What gets me is that he discredits CPAP as a treatment in general with barely a wave of the hand despite the data we actually have: that is, follow-up studies which conclude that there is an overall difference in outcomes for people who have used it compared to people who were non-compliant. He tosses out the assertion that those who were compliant probably made better life choices in general so of course they are going to have better health outcomes and then refuses to back up his position at all, while demanding the highest level of rigor from anyone who wants to say otherwise. The cited source for this position lists study after study on the subject and they all come to the same conclusion: not enough data to confirm that patients had significantly better cadiovascular outcomes when prescribed CPAP, except for those patients who used it an average of 4 hours or more per night. Those patients consistently had a robust and significant reduction in adverse outcomes (RR, 0.58; 95% CI, 0.34 to 0.99); (RR, 0.70; 95% CI, 0.52 to 0.94); (HR, 0.29; 95% CI, 0.10 to 0.86); (HR of 0.37; 95% CI, 0.16 to 0.54). It's disingenuous in my opinion to call this "cherry picking" when there is such a clear indication of efficacy when used as directed, despite a lack of benefit when non-compliant patients are also considered. I wonder if he would go to bat in the same way sleep doctors have for CPAP if his go-to medication were to have an RCT come back with the conclusion that it only helps if used as directed.

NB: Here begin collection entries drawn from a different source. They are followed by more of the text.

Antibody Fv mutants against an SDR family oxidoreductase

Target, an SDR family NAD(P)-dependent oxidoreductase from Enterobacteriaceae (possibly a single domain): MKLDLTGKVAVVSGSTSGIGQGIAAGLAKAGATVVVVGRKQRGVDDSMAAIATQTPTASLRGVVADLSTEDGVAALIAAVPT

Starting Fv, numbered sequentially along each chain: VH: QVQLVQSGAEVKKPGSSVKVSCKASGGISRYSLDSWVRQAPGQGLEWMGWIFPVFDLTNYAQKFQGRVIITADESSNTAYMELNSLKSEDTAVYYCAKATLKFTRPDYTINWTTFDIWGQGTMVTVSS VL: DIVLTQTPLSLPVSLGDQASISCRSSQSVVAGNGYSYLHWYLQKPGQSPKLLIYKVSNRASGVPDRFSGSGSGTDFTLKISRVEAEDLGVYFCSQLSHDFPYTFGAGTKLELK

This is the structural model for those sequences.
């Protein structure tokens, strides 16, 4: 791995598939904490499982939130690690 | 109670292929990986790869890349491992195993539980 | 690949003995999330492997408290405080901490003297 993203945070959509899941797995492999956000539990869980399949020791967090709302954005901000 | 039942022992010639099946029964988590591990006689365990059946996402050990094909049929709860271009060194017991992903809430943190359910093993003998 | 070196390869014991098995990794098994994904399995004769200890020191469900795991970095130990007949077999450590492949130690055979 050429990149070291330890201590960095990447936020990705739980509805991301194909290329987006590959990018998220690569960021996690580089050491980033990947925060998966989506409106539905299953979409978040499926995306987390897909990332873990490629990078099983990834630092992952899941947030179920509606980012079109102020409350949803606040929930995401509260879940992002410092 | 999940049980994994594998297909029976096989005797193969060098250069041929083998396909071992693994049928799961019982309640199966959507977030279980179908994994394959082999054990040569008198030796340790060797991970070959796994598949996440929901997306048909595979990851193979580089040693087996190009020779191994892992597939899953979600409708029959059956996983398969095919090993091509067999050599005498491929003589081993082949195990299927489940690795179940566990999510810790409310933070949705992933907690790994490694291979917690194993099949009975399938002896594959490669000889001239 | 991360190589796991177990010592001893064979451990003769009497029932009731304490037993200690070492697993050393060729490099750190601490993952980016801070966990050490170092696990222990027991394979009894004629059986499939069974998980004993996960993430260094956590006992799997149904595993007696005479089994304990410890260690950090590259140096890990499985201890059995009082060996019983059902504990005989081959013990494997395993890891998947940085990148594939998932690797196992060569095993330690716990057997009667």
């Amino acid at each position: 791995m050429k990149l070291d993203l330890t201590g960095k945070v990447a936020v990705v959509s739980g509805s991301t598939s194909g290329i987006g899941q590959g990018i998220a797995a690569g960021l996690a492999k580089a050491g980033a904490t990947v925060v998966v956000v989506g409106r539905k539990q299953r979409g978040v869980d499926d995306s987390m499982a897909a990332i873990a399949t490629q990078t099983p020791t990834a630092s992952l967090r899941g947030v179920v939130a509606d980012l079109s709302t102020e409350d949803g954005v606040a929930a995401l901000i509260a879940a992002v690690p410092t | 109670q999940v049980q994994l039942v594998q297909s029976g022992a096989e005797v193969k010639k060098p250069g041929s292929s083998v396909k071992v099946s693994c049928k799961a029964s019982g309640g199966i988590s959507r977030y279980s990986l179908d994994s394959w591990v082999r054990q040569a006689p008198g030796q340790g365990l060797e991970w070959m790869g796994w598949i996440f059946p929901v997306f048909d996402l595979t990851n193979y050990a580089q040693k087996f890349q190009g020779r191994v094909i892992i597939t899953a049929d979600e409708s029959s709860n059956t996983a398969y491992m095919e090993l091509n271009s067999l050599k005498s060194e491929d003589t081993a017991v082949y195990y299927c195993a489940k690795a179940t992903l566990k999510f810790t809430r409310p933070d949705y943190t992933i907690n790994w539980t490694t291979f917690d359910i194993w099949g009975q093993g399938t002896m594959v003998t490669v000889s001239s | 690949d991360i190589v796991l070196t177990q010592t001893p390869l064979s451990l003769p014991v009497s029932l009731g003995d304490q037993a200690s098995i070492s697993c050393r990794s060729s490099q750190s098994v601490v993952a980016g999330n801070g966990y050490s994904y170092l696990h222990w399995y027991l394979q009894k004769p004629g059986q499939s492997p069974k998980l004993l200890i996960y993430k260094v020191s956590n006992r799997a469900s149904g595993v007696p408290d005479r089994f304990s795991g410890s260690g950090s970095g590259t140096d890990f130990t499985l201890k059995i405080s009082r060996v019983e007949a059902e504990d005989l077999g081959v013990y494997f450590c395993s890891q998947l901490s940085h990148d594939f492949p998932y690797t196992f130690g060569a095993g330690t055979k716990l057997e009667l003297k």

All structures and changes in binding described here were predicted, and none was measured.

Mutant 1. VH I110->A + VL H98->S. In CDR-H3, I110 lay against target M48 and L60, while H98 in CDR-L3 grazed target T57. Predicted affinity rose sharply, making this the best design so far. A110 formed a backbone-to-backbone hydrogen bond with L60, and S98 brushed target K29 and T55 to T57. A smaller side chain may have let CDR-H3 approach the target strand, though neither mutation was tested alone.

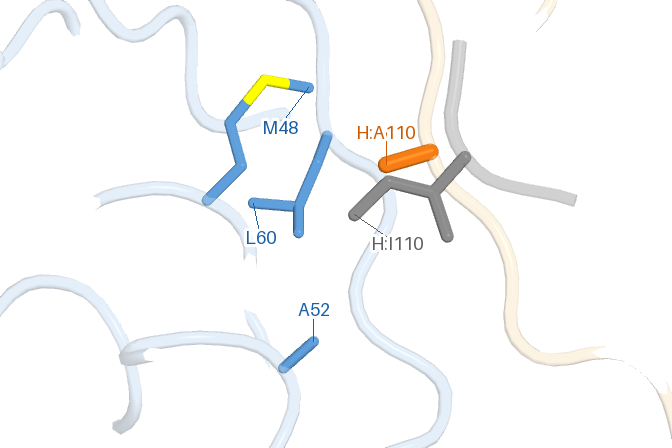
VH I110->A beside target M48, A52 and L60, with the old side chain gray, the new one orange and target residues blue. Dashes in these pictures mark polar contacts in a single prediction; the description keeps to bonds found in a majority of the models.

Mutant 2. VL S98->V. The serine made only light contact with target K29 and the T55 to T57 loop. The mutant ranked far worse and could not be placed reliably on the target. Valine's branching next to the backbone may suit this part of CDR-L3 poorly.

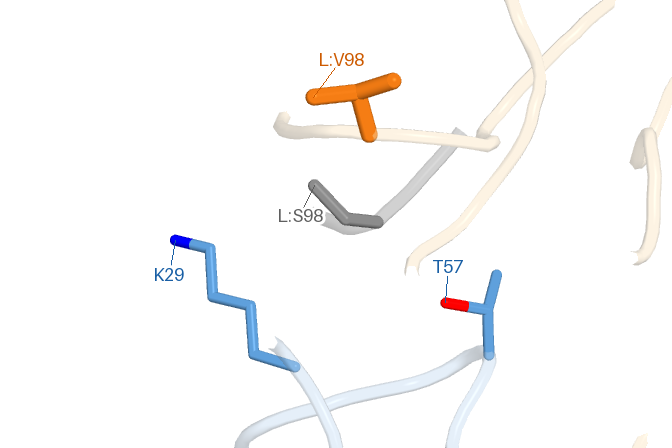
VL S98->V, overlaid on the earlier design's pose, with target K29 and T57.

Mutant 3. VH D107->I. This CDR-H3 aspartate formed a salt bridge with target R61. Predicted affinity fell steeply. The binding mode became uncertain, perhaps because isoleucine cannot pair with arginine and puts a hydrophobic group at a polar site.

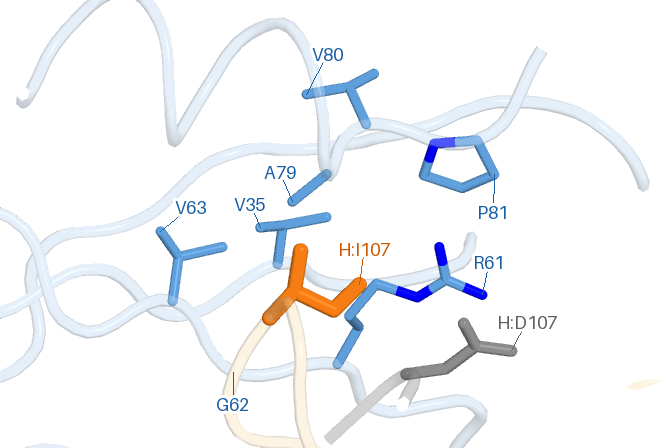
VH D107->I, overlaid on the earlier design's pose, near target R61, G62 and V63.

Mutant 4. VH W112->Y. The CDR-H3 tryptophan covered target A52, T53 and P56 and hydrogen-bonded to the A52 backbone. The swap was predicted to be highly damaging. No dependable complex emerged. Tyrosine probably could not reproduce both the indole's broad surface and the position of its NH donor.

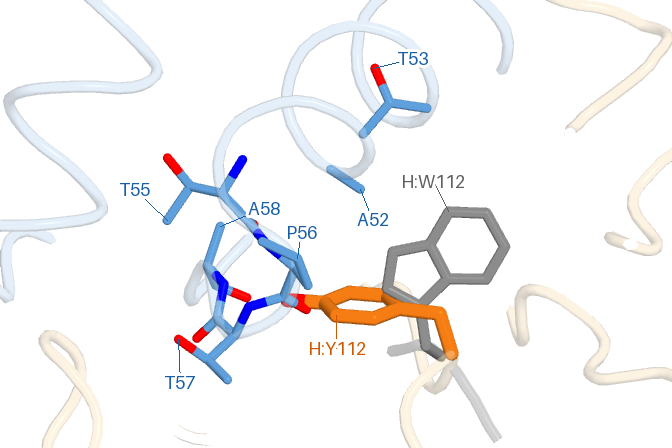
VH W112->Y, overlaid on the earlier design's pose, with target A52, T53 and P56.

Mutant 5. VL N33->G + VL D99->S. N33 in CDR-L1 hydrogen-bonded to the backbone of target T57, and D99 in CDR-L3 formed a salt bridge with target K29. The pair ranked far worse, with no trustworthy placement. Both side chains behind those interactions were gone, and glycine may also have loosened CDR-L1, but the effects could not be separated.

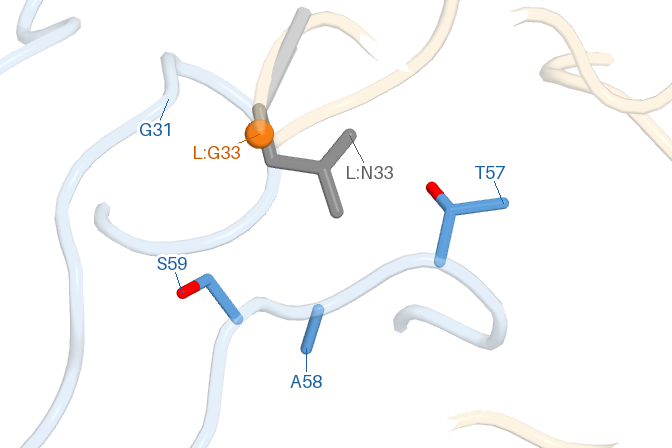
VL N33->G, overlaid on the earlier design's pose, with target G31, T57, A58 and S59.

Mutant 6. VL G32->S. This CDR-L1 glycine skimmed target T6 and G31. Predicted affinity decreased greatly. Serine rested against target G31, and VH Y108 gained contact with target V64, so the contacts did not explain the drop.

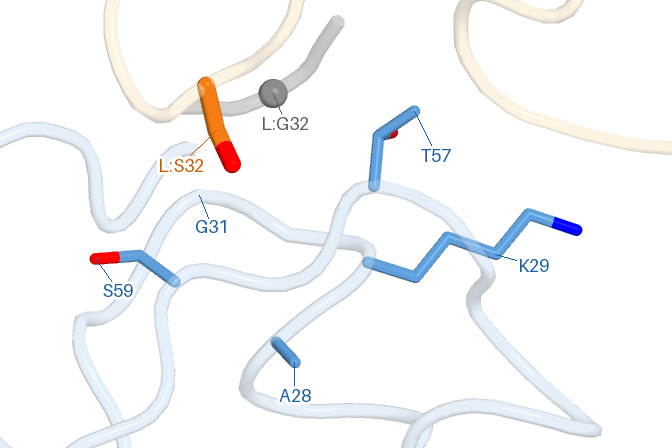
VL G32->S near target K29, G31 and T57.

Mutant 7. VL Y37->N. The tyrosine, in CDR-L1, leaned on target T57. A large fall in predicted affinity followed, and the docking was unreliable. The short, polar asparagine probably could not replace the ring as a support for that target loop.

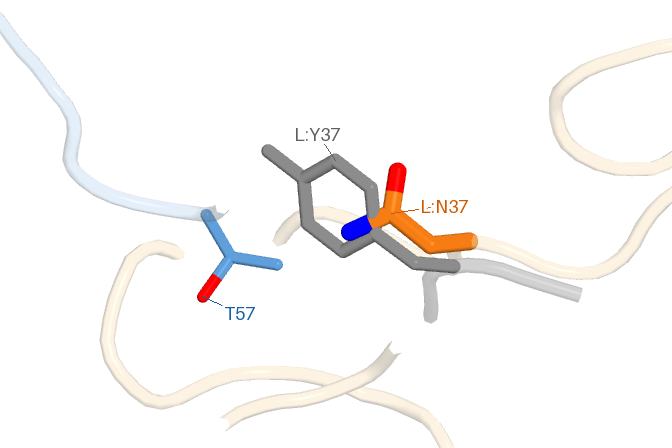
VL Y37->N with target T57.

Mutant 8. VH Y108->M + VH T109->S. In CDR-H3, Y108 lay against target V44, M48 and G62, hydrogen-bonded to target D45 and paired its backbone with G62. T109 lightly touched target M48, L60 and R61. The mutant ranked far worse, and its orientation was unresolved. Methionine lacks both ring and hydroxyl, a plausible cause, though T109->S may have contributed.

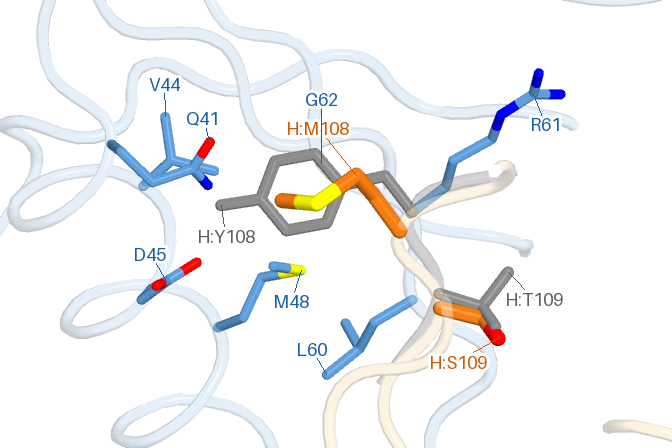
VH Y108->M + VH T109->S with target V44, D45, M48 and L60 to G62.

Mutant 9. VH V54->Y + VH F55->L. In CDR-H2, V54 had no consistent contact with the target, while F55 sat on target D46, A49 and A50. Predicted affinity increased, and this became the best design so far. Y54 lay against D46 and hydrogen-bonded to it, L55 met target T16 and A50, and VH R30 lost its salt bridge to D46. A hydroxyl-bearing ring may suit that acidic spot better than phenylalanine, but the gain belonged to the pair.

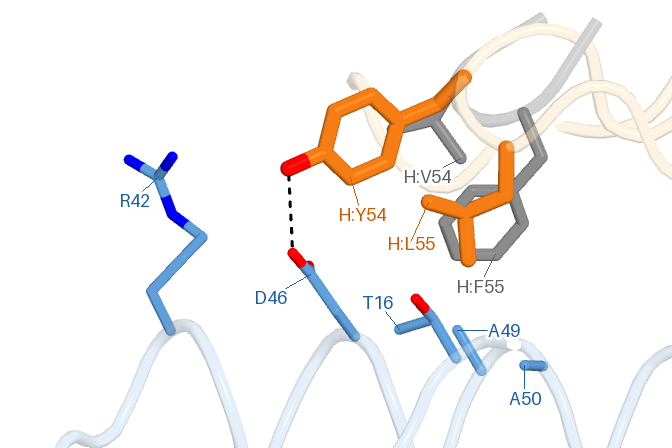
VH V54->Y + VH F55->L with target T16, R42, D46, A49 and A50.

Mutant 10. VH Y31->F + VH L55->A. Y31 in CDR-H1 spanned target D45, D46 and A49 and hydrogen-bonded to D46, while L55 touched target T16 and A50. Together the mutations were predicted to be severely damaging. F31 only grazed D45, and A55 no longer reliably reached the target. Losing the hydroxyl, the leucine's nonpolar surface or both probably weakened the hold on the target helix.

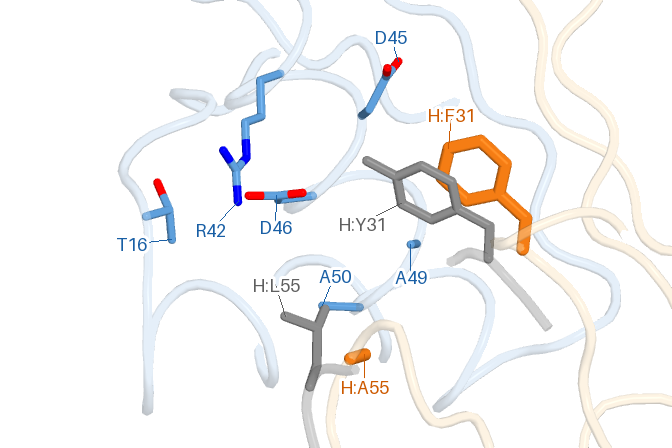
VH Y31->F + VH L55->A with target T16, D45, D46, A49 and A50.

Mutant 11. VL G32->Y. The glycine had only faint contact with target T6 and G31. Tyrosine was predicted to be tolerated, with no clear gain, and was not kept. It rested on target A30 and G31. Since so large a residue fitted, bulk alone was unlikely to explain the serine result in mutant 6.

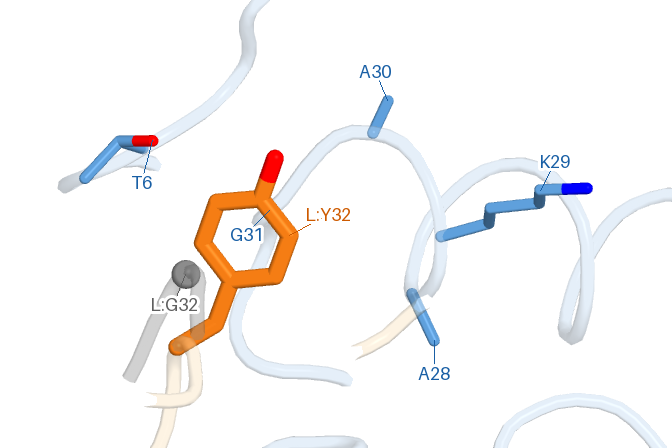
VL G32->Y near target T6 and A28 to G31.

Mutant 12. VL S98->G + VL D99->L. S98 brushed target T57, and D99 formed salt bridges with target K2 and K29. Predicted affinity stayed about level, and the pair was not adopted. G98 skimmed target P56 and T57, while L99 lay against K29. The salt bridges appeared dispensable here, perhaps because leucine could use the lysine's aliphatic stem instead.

The whole tone of the article indicates that Dr. Pearson seems to believe that CPAP isn't a worthwhile treatment in general (except for snoring or whatever), and it's just a money grab. His claims to that end are hardly substantiated by the fact that non-compliant patients are more prevalent in hose-heads than pill-poppers. I am a firm supporter of CPAP alternatives and I think they should be given more consideration than a non-comittal shrug from your friendly neighborhood sleep specialist, but CPAP works for many people, and the very studies he claims prove that it's ineffective show that when it works for a patient, it provides all the benefits as claimed.
Look, I'm an engineer, not a doctor! Please don't take my opinion as a substitute for medical advice.